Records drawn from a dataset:
★ ★ ★ ★ ★

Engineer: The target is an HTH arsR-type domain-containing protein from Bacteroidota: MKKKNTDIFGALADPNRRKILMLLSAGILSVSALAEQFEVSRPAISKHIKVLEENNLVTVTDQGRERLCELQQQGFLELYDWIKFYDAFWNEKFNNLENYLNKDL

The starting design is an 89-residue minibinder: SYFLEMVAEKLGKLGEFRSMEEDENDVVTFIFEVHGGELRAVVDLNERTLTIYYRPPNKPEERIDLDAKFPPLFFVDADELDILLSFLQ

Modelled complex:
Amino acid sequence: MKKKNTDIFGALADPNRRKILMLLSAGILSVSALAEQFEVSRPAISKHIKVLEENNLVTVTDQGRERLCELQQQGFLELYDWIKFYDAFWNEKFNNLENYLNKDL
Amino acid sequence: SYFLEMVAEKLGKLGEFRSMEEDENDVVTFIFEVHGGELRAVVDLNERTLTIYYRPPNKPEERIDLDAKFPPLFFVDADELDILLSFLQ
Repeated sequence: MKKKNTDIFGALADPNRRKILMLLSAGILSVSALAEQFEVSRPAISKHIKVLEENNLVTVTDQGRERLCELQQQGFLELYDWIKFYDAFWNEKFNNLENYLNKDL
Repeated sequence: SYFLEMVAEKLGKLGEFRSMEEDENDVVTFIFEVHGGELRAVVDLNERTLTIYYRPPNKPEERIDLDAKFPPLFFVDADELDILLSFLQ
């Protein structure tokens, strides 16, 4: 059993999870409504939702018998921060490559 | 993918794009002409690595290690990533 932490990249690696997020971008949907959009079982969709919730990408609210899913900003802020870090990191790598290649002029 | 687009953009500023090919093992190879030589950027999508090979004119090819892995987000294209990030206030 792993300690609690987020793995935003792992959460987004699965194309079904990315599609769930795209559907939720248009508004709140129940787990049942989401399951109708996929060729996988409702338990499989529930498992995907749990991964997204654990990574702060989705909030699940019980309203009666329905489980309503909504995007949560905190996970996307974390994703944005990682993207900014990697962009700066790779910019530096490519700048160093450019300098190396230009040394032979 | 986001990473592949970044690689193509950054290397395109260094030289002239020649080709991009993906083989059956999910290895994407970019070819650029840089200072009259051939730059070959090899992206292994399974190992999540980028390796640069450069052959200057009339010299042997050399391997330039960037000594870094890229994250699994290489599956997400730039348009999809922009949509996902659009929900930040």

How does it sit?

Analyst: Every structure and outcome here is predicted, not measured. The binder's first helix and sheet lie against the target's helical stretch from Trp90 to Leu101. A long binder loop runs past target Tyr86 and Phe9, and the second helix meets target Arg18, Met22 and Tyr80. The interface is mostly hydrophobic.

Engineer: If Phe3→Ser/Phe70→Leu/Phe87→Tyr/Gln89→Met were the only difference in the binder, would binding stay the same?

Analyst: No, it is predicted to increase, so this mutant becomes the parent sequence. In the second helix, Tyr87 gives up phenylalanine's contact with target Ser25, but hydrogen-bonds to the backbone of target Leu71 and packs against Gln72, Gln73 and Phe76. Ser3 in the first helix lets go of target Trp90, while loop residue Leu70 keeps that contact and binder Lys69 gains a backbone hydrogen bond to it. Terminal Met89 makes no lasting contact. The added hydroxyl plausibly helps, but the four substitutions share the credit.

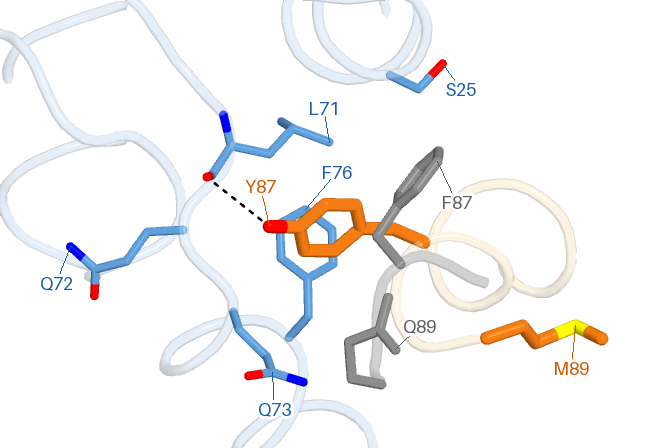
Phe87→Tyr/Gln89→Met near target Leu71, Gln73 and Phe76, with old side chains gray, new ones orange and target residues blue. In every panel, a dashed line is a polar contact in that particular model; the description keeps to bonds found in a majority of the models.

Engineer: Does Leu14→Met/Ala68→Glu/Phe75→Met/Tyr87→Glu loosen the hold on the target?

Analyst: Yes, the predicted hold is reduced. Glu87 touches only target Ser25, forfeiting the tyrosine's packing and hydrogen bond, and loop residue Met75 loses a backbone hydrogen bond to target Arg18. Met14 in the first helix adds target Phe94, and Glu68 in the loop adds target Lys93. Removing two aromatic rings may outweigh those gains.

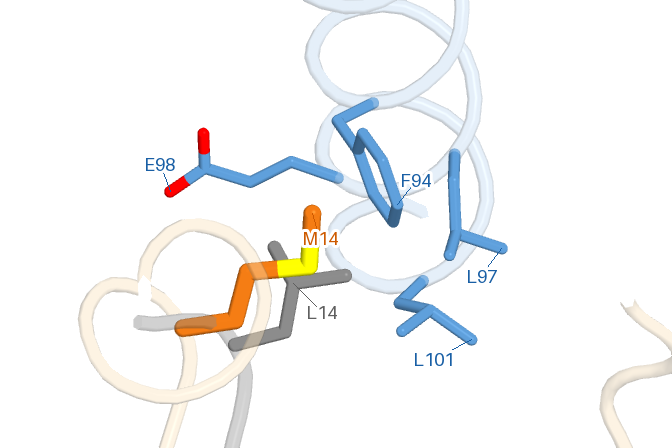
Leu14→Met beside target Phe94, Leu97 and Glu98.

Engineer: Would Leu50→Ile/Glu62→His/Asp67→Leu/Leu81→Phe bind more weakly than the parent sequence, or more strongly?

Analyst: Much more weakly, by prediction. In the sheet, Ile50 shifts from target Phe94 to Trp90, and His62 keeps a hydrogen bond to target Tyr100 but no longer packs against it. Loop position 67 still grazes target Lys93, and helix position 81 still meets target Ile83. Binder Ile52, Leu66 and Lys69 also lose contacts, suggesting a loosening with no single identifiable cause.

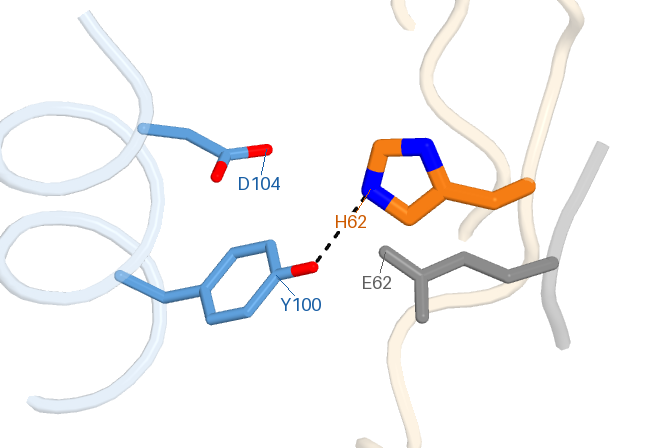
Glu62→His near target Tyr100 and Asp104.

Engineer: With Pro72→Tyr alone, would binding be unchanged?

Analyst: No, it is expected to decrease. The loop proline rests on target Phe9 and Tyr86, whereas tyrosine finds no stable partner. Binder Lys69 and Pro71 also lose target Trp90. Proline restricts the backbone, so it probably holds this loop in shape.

★ ★ ★ ★ ★

Which lines of the data contain the string "sheet"? Copy each of them.

Analyst: Every structure and outcome here is predicted, not measured. The binder's first helix and sheet lie against the target's helical stretch from Trp90 to Leu101. A long binder loop runs past target Tyr86 and Phe9, and the second helix meets target Arg18, Met22 and Tyr80. The interface is mostly hydrophobic.
Analyst: Much more weakly, by prediction. In the sheet, Ile50 shifts from target Phe94 to Trp90, and His62 keeps a hydrogen bond to target Tyr100 but no longer packs against it. Loop position 67 still grazes target Lys93, and helix position 81 still meets target Ile83. Binder Ile52, Leu66 and Lys69 also lose contacts, suggesting a loosening with no single identifiable cause.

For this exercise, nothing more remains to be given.